After moving through 300 m of vegetation Oddy ordered the patrol to set up a defensive perimeter so that the signaller could contact Dili again. Responding to the calls for assistance, the 12-man Rapid Response Force in two Black Hawks was dispatched to the position of the contact. The patrol waited 20 minutes before hearing the sound of the Black Hawks. The helicopters circled the battlefield in an attempt to support the forces on the ground, yet with the militia attack faltering they began to withdraw, presenting enticing yet forbidden targets for the door gunners. The patrol threw a smoke grenade to signal their location with the Black Hawks coming in fast to land. The patrol boarded a single Black Hawk to extract. A six-man RRF had inserted from this Black Hawk providing cover for the patrol to board the Black Hawk waiting until it was airborne before boarding the second Black Hawk joining the rest of the RRF. The helicopters circled back with the helicopter containing the patrol landing at the site of the contact, which had been observed to be clear of militia.
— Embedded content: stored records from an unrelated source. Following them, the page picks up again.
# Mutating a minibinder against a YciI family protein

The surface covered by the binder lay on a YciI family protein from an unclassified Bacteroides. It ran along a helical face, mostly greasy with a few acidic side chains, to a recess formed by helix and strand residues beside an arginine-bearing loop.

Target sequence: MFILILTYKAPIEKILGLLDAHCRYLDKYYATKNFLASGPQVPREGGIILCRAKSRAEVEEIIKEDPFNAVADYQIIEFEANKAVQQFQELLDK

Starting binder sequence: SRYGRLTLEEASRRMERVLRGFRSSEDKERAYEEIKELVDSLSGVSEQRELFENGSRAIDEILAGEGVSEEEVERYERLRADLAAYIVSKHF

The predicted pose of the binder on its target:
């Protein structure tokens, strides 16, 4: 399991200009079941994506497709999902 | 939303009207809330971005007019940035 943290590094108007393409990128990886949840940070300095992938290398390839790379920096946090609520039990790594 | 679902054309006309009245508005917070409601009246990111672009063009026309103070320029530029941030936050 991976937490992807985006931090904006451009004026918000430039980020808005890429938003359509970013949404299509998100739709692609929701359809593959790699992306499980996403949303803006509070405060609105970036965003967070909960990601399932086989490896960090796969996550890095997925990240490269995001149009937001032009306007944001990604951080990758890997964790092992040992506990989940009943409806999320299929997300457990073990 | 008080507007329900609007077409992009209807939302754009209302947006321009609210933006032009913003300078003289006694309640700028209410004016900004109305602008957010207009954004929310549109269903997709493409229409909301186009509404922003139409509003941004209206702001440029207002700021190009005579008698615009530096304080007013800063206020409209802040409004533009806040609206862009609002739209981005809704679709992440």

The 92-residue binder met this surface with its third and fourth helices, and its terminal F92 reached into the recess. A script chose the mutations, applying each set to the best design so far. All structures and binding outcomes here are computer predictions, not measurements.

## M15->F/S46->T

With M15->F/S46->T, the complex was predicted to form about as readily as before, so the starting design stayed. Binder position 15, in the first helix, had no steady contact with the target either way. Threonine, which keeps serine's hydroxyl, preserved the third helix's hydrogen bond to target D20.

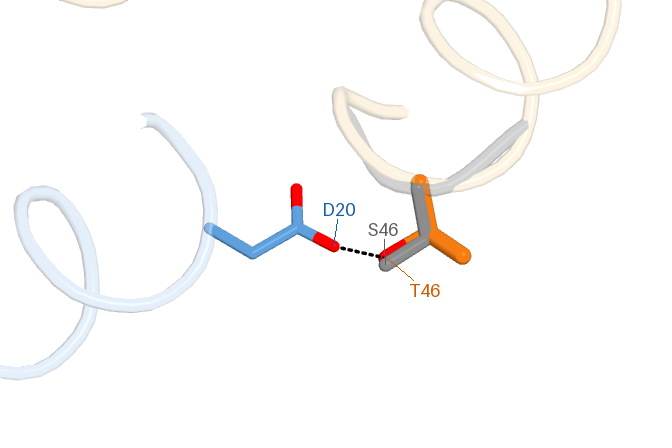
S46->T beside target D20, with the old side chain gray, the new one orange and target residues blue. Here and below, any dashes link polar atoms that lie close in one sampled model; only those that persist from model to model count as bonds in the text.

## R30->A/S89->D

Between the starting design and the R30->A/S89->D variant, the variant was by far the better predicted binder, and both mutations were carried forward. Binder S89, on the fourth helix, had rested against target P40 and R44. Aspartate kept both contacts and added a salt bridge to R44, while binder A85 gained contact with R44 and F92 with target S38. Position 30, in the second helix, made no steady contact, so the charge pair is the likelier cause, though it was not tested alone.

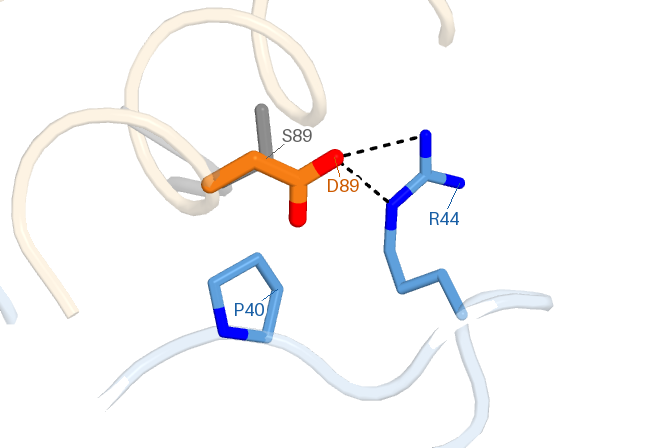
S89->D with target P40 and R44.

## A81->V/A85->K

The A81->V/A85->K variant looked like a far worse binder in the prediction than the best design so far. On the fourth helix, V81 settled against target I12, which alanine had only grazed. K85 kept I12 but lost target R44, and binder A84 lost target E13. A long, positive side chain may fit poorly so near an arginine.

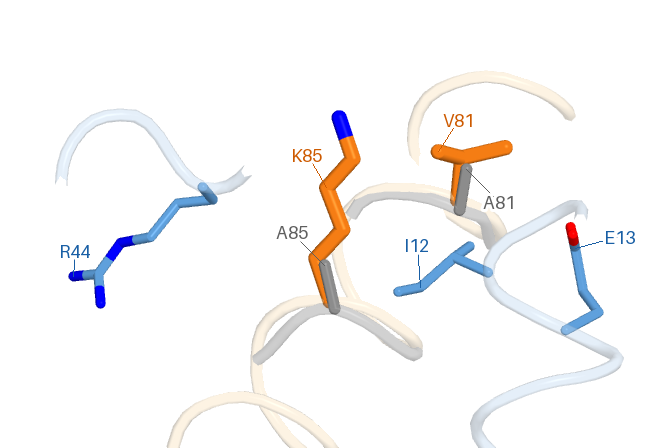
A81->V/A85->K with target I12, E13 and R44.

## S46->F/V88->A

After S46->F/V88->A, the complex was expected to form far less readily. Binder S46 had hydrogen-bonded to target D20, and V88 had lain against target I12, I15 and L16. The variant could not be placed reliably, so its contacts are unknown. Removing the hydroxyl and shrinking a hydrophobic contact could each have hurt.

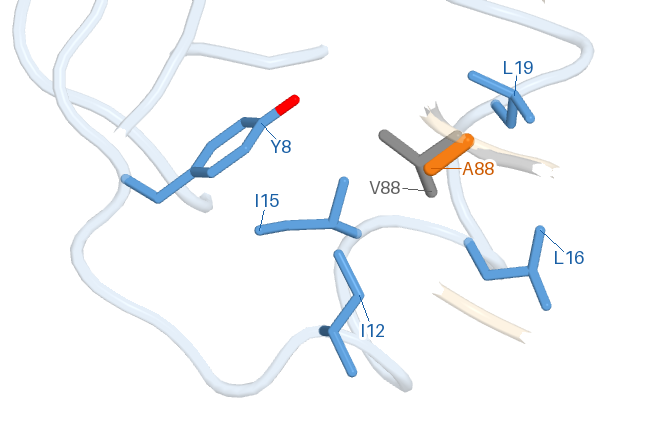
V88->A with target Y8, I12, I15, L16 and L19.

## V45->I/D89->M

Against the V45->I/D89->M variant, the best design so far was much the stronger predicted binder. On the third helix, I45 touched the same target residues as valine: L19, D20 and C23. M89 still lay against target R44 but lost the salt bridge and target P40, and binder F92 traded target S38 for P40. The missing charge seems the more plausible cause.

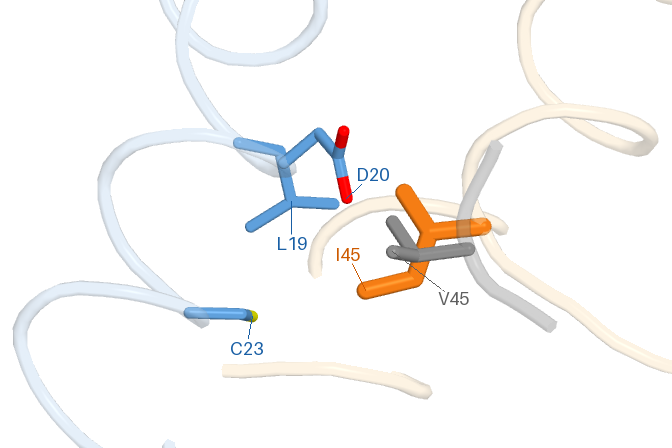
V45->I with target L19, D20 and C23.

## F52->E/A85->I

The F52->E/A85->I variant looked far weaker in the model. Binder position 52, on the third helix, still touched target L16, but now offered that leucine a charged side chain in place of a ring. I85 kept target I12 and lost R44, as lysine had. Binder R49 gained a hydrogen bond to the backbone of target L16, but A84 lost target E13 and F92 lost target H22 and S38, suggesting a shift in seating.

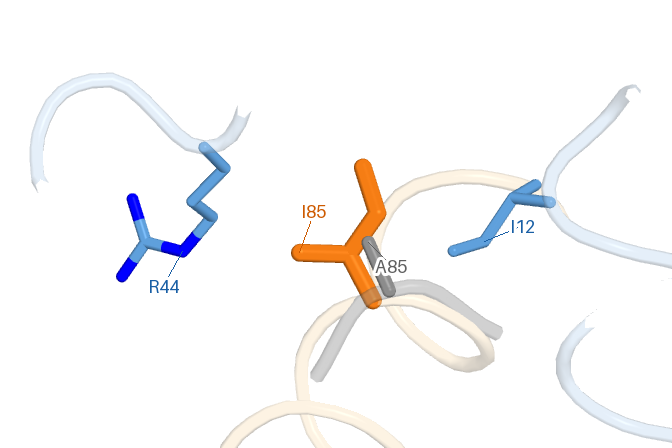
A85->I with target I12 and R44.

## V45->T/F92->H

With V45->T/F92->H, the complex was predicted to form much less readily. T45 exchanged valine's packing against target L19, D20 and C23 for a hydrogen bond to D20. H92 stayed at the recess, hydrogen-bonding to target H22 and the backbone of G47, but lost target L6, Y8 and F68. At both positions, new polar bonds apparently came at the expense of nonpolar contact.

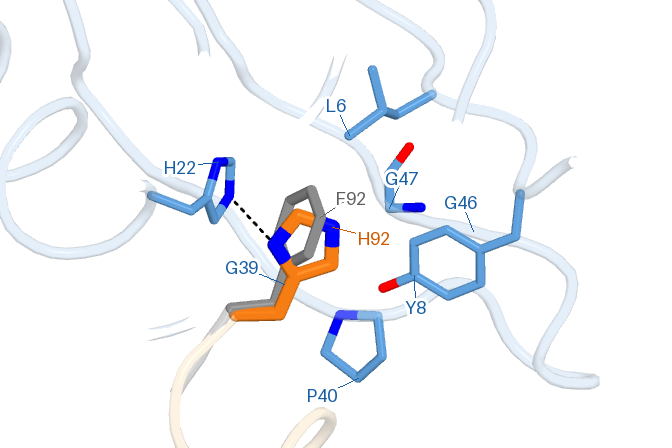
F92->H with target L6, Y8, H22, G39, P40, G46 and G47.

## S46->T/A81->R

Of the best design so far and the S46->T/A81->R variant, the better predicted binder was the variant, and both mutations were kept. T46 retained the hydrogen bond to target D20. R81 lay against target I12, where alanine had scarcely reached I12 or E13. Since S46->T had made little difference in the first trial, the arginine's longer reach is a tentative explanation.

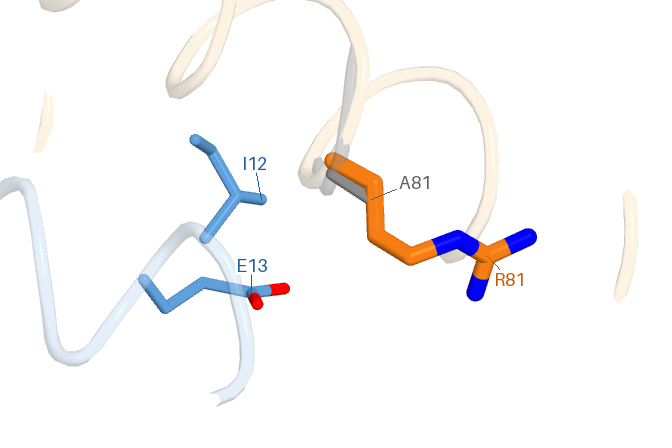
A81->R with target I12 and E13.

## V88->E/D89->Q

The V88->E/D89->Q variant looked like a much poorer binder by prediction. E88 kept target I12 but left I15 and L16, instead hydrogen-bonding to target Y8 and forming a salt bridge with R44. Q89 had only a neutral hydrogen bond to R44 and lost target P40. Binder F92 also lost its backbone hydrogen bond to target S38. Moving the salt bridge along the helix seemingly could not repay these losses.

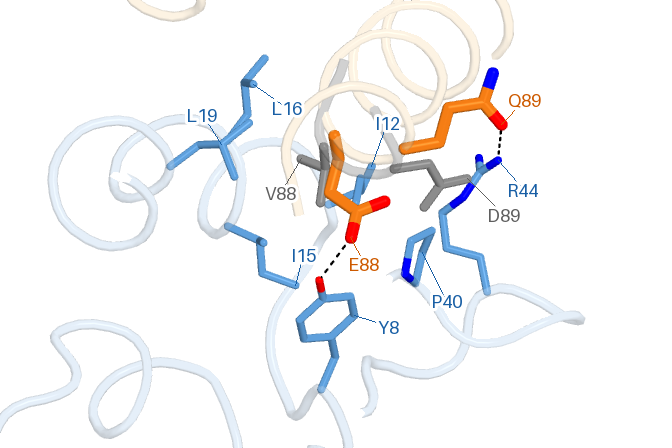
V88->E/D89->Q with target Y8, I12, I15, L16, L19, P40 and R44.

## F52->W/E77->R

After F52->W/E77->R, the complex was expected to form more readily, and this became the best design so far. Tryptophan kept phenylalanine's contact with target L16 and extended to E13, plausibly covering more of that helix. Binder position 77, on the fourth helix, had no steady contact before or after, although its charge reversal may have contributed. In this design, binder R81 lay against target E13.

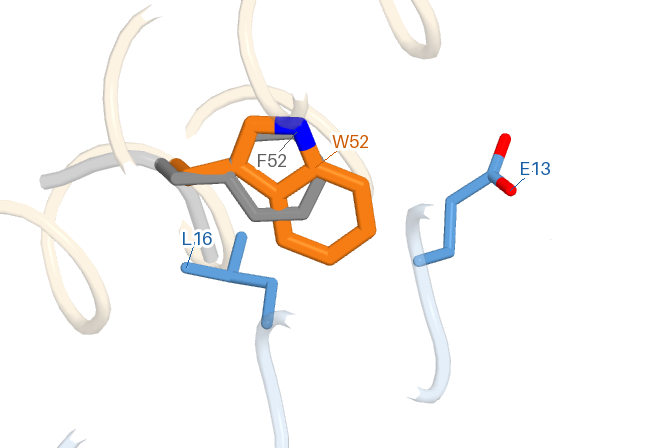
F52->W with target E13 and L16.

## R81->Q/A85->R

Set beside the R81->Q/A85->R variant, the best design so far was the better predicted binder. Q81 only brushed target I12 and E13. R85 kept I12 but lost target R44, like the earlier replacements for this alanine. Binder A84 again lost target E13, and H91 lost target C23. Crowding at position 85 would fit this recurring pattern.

Three members of the patrol were set down in a small clearing nearby, recovering the previously abandoned packs and a number of weapons from the dead bodies with the other Black Hawk hovering providing fire support.

==Aftermath==
At least four militia were killed during the fighting, with another four believed to have been wounded. Local villagers nearby later reported that the attackers had suffered five killed and three wounded although this could not be confirmed. There were no Australian casualties. According to Horner the Australian patrol had demonstrated exceptional fire discipline and one member did not even fire his weapon at all as no militia had appeared in his arc of responsibility. In total they fired just 200 rounds from the machine-gunner's F-89 Minimi and only 67 rounds from their M4s during the action. Further RESPFOR teams were inserted into the area after the fighting, recovering the bodies of three of the dead militia. Meanwhile, a company from 2nd Battalion, Royal Australian Regiment (2 RAR) conducted a sweep of the area six hours after the contact, but they failed to locate any militia.

Later intelligence reported that the Indonesian military special forces unit Kopassus—who were alleged to be involved in co-ordinating the activities of the militia—after hearing the Black Hawk helicopter landing on the day of insertion, had formed the view a reconnaissance patrol had been inserted. There had been at least 60 armed militia with another 40 unarmed militia organised to search for the patrol. These were organised into three 20-man groups, divided into six man teams. Farrell states that intelligence from Falintil sources claimed that the militia involved had been part of a group that was trying to cross the border to Atambua in West Timor after previously being cut-off.

Oddy was subsequently awarded the Medal for Gallantry (MG) for his leadership during the fighting, presented by Queen Elizabeth in March of 2000. on his reaction over receiving the medal he said
“I don’t think what I did was as brave as some. If you receive any medal, you know you didn’t receive it because of your individual actions. If it hadn’t been for the five other blokes on the patrol, there is no way I would have received any award.”